-------- Data provided

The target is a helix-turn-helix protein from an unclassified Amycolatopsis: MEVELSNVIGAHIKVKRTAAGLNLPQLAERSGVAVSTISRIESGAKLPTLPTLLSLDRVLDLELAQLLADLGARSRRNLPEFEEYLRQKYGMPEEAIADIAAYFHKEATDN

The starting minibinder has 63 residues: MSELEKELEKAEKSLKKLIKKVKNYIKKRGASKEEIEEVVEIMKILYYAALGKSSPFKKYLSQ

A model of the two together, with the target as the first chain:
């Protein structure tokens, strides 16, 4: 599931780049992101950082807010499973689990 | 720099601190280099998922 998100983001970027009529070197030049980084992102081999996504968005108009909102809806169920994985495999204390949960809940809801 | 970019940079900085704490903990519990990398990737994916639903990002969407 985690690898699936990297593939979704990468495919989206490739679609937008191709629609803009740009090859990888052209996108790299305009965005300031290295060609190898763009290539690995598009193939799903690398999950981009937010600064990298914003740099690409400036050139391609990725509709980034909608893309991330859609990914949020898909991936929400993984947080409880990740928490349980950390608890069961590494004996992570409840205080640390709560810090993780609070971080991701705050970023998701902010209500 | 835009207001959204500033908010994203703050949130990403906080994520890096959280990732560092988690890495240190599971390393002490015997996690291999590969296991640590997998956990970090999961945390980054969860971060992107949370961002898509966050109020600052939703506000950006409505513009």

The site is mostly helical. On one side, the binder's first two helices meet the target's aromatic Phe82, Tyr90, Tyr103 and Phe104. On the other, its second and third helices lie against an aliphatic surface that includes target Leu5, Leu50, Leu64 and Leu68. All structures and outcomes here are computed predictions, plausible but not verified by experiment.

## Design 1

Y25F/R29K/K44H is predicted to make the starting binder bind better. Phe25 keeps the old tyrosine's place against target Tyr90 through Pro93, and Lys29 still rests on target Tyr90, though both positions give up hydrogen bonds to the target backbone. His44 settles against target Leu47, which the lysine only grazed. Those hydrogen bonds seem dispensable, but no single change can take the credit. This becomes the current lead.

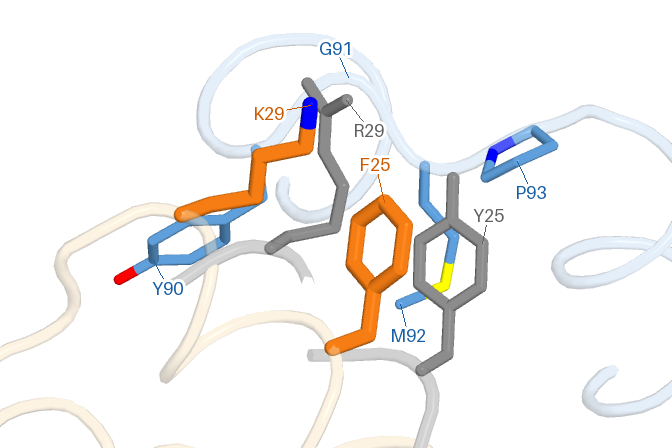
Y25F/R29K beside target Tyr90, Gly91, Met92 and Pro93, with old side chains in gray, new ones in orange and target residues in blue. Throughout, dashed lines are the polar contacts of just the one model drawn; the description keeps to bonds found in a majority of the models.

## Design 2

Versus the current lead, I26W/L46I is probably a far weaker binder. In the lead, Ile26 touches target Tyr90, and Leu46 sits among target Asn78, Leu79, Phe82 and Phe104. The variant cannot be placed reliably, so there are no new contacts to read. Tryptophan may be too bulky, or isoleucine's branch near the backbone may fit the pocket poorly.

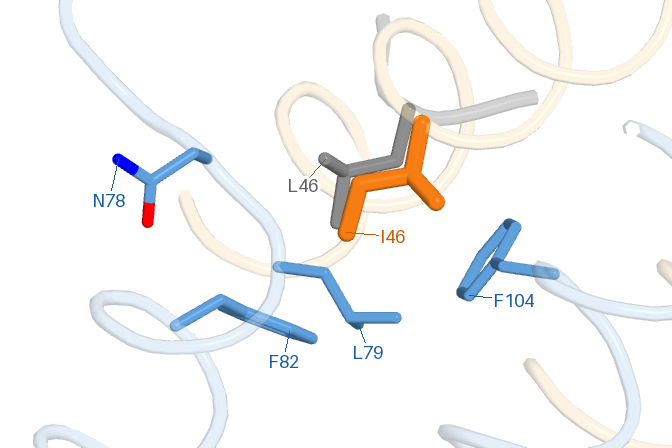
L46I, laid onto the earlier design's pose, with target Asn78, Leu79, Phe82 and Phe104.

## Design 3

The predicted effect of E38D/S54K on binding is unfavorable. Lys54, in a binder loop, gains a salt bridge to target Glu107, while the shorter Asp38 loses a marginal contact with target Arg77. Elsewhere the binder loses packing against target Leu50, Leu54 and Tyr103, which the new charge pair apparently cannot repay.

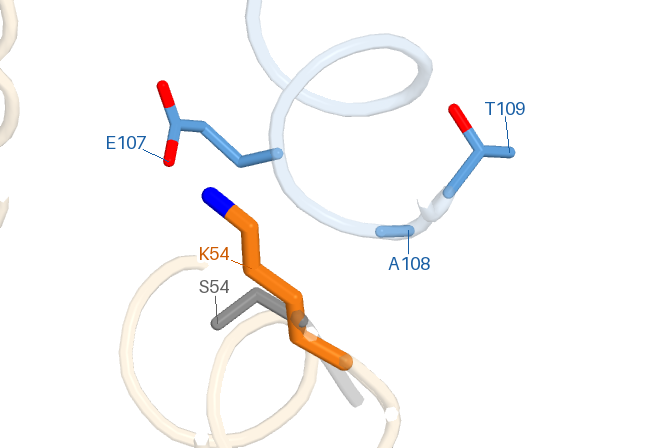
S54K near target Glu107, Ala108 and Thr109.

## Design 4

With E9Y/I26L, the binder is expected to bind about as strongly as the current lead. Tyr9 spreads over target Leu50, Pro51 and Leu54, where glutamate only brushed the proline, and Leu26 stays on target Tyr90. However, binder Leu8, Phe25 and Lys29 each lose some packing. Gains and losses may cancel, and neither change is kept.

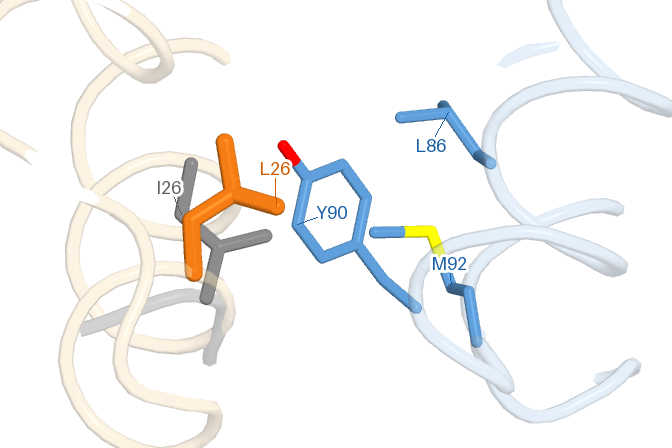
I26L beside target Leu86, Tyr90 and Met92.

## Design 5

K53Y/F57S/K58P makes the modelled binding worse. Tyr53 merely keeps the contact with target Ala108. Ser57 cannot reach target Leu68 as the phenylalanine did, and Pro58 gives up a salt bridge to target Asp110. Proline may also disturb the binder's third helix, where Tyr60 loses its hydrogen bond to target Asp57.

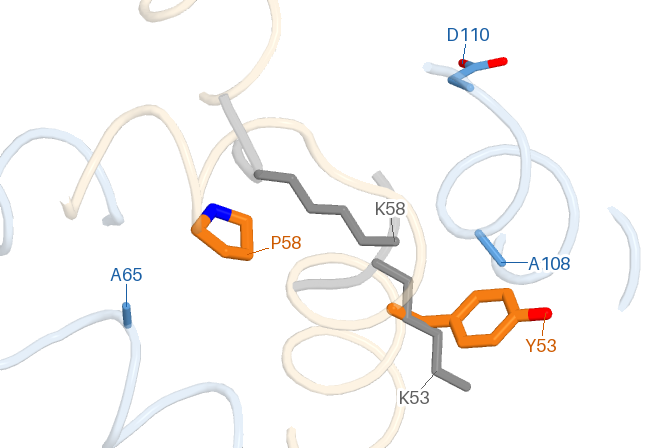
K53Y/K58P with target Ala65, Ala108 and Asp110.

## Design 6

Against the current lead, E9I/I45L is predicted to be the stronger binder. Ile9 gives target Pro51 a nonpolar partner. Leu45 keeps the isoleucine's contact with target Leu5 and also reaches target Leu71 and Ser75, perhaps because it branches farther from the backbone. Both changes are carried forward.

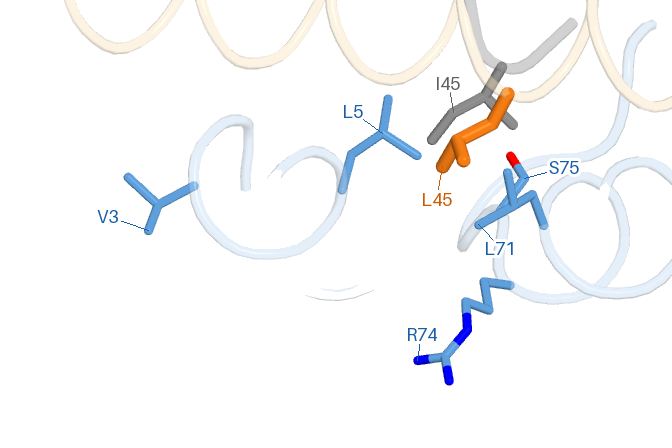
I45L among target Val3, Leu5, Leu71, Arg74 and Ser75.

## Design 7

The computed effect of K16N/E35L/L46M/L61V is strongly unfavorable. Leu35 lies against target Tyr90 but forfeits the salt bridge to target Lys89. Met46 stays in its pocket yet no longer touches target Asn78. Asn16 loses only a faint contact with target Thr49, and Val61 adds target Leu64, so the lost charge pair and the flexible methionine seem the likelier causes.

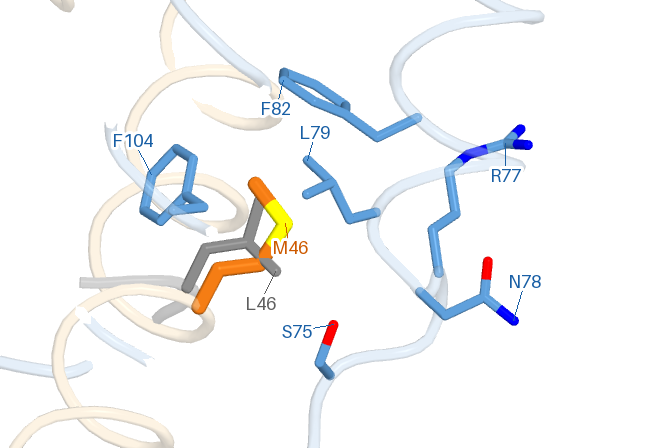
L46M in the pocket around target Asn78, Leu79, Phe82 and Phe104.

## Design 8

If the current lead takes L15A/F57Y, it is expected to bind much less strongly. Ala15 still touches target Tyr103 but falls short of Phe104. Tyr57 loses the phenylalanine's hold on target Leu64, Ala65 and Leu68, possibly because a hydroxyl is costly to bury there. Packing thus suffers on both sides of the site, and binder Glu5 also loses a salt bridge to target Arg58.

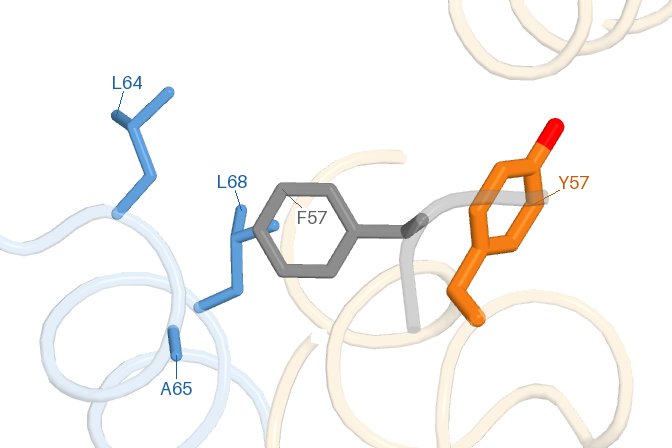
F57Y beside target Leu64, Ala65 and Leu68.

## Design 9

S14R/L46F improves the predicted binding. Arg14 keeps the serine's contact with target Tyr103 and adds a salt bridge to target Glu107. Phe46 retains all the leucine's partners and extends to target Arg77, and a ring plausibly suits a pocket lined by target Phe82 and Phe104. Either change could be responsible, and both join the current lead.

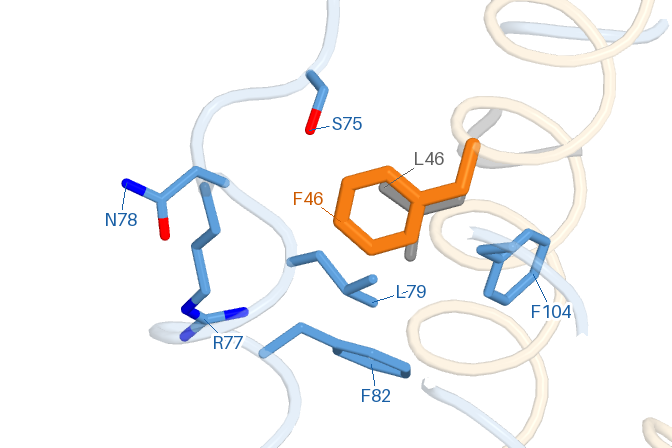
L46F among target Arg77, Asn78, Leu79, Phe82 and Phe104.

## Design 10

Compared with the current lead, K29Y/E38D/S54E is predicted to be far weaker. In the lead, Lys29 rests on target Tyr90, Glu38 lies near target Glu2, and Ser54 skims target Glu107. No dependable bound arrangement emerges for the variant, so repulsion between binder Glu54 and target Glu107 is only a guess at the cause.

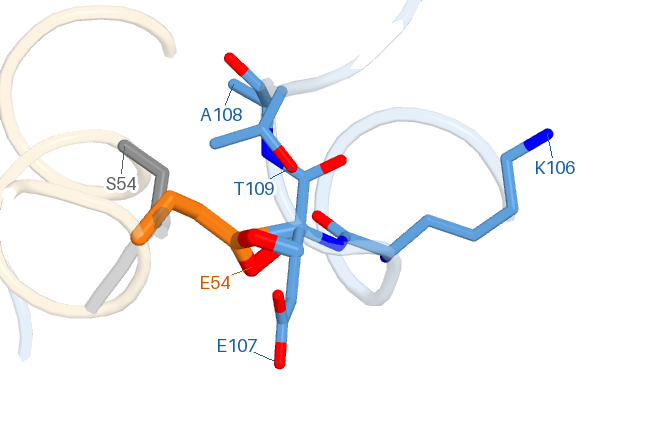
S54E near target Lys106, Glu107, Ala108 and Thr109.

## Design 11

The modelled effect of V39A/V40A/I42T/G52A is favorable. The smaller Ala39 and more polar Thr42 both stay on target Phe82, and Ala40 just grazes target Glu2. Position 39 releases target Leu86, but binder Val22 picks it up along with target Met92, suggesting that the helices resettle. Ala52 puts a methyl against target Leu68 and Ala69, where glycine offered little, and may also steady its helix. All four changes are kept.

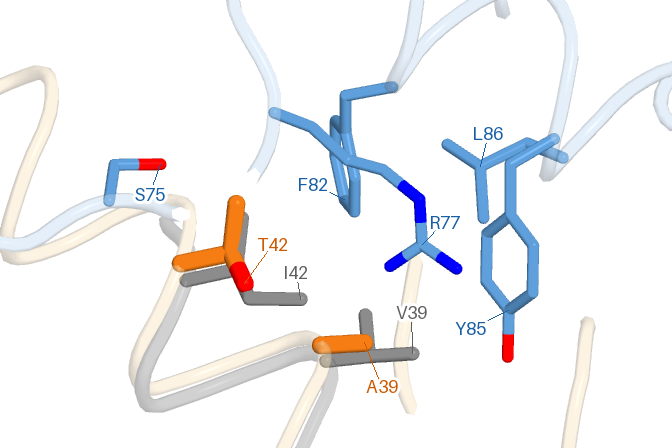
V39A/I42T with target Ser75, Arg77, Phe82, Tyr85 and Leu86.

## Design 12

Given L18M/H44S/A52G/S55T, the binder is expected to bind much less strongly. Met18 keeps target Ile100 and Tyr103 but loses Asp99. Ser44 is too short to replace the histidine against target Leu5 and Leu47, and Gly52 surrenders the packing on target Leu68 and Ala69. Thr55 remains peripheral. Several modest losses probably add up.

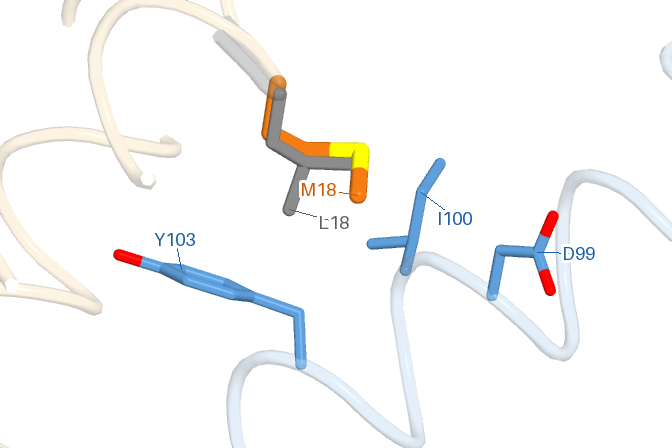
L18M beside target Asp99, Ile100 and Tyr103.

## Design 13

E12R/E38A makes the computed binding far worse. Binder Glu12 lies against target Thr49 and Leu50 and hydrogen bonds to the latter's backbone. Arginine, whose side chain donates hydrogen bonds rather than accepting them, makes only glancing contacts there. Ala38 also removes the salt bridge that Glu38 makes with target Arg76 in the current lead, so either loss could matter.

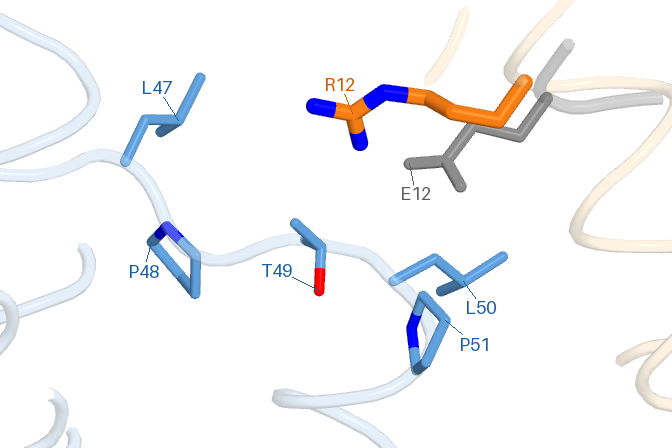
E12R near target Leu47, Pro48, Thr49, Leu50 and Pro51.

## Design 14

----------------

▶ [Exercise description] If an entry holds a picture, leave the picture out and repeat the rest exactly.

▶ [Your solution]
The target is a helix-turn-helix protein from an unclassified Amycolatopsis: MEVELSNVIGAHIKVKRTAAGLNLPQLAERSGVAVSTISRIESGAKLPTLPTLLSLDRVLDLELAQLLADLGARSRRNLPEFEEYLRQKYGMPEEAIADIAAYFHKEATDN

The starting minibinder has 63 residues: MSELEKELEKAEKSLKKLIKKVKNYIKKRGASKEEIEEVVEIMKILYYAALGKSSPFKKYLSQ

A model of the two together, with the target as the first chain:
């Protein structure tokens, strides 16, 4: 599931780049992101950082807010499973689990 | 720099601190280099998922 998100983001970027009529070197030049980084992102081999996504968005108009909102809806169920994985495999204390949960809940809801 | 970019940079900085704490903990519990990398990737994916639903990002969407 985690690898699936990297593939979704990468495919989206490739679609937008191709629609803009740009090859990888052209996108790299305009965005300031290295060609190898763009290539690995598009193939799903690398999950981009937010600064990298914003740099690409400036050139391609990725509709980034909608893309991330859609990914949020898909991936929400993984947080409880990740928490349980950390608890069961590494004996992570409840205080640390709560810090993780609070971080991701705050970023998701902010209500 | 835009207001959204500033908010994203703050949130990403906080994520890096959280990732560092988690890495240190599971390393002490015997996690291999590969296991640590997998956990970090999961945390980054969860971060992107949370961002898509966050109020600052939703506000950006409505513009």

The site is mostly helical. On one side, the binder's first two helices meet the target's aromatic Phe82, Tyr90, Tyr103 and Phe104. On the other, its second and third helices lie against an aliphatic surface that includes target Leu5, Leu50, Leu64 and Leu68. All structures and outcomes here are computed predictions, plausible but not verified by experiment.

## Design 1

Y25F/R29K/K44H is predicted to make the starting binder bind better. Phe25 keeps the old tyrosine's place against target Tyr90 through Pro93, and Lys29 still rests on target Tyr90, though both positions give up hydrogen bonds to the target backbone. His44 settles against target Leu47, which the lysine only grazed. Those hydrogen bonds seem dispensable, but no single change can take the credit. This becomes the current lead.

Y25F/R29K beside target Tyr90, Gly91, Met92 and Pro93, with old side chains in gray, new ones in orange and target residues in blue. Throughout, dashed lines are the polar contacts of just the one model drawn; the description keeps to bonds found in a majority of the models.

## Design 2

Versus the current lead, I26W/L46I is probably a far weaker binder. In the lead, Ile26 touches target Tyr90, and Leu46 sits among target Asn78, Leu79, Phe82 and Phe104. The variant cannot be placed reliably, so there are no new contacts to read. Tryptophan may be too bulky, or isoleucine's branch near the backbone may fit the pocket poorly.

L46I, laid onto the earlier design's pose, with target Asn78, Leu79, Phe82 and Phe104.

## Design 3

The predicted effect of E38D/S54K on binding is unfavorable. Lys54, in a binder loop, gains a salt bridge to target Glu107, while the shorter Asp38 loses a marginal contact with target Arg77. Elsewhere the binder loses packing against target Leu50, Leu54 and Tyr103, which the new charge pair apparently cannot repay.

S54K near target Glu107, Ala108 and Thr109.

## Design 4

With E9Y/I26L, the binder is expected to bind about as strongly as the current lead. Tyr9 spreads over target Leu50, Pro51 and Leu54, where glutamate only brushed the proline, and Leu26 stays on target Tyr90. However, binder Leu8, Phe25 and Lys29 each lose some packing. Gains and losses may cancel, and neither change is kept.

I26L beside target Leu86, Tyr90 and Met92.

## Design 5

K53Y/F57S/K58P makes the modelled binding worse. Tyr53 merely keeps the contact with target Ala108. Ser57 cannot reach target Leu68 as the phenylalanine did, and Pro58 gives up a salt bridge to target Asp110. Proline may also disturb the binder's third helix, where Tyr60 loses its hydrogen bond to target Asp57.

K53Y/K58P with target Ala65, Ala108 and Asp110.

## Design 6

Against the current lead, E9I/I45L is predicted to be the stronger binder. Ile9 gives target Pro51 a nonpolar partner. Leu45 keeps the isoleucine's contact with target Leu5 and also reaches target Leu71 and Ser75, perhaps because it branches farther from the backbone. Both changes are carried forward.

I45L among target Val3, Leu5, Leu71, Arg74 and Ser75.

## Design 7

The computed effect of K16N/E35L/L46M/L61V is strongly unfavorable. Leu35 lies against target Tyr90 but forfeits the salt bridge to target Lys89. Met46 stays in its pocket yet no longer touches target Asn78. Asn16 loses only a faint contact with target Thr49, and Val61 adds target Leu64, so the lost charge pair and the flexible methionine seem the likelier causes.

L46M in the pocket around target Asn78, Leu79, Phe82 and Phe104.

## Design 8

If the current lead takes L15A/F57Y, it is expected to bind much less strongly. Ala15 still touches target Tyr103 but falls short of Phe104. Tyr57 loses the phenylalanine's hold on target Leu64, Ala65 and Leu68, possibly because a hydroxyl is costly to bury there. Packing thus suffers on both sides of the site, and binder Glu5 also loses a salt bridge to target Arg58.

F57Y beside target Leu64, Ala65 and Leu68.

## Design 9

S14R/L46F improves the predicted binding. Arg14 keeps the serine's contact with target Tyr103 and adds a salt bridge to target Glu107. Phe46 retains all the leucine's partners and extends to target Arg77, and a ring plausibly suits a pocket lined by target Phe82 and Phe104. Either change could be responsible, and both join the current lead.

L46F among target Arg77, Asn78, Leu79, Phe82 and Phe104.

## Design 10

Compared with the current lead, K29Y/E38D/S54E is predicted to be far weaker. In the lead, Lys29 rests on target Tyr90, Glu38 lies near target Glu2, and Ser54 skims target Glu107. No dependable bound arrangement emerges for the variant, so repulsion between binder Glu54 and target Glu107 is only a guess at the cause.

S54E near target Lys106, Glu107, Ala108 and Thr109.

## Design 11

The modelled effect of V39A/V40A/I42T/G52A is favorable. The smaller Ala39 and more polar Thr42 both stay on target Phe82, and Ala40 just grazes target Glu2. Position 39 releases target Leu86, but binder Val22 picks it up along with target Met92, suggesting that the helices resettle. Ala52 puts a methyl against target Leu68 and Ala69, where glycine offered little, and may also steady its helix. All four changes are kept.

V39A/I42T with target Ser75, Arg77, Phe82, Tyr85 and Leu86.

## Design 12

Given L18M/H44S/A52G/S55T, the binder is expected to bind much less strongly. Met18 keeps target Ile100 and Tyr103 but loses Asp99. Ser44 is too short to replace the histidine against target Leu5 and Leu47, and Gly52 surrenders the packing on target Leu68 and Ala69. Thr55 remains peripheral. Several modest losses probably add up.

L18M beside target Asp99, Ile100 and Tyr103.

## Design 13

E12R/E38A makes the computed binding far worse. Binder Glu12 lies against target Thr49 and Leu50 and hydrogen bonds to the latter's backbone. Arginine, whose side chain donates hydrogen bonds rather than accepting them, makes only glancing contacts there. Ala38 also removes the salt bridge that Glu38 makes with target Arg76 in the current lead, so either loss could matter.

E12R near target Leu47, Pro48, Thr49, Leu50 and Pro51.

## Design 14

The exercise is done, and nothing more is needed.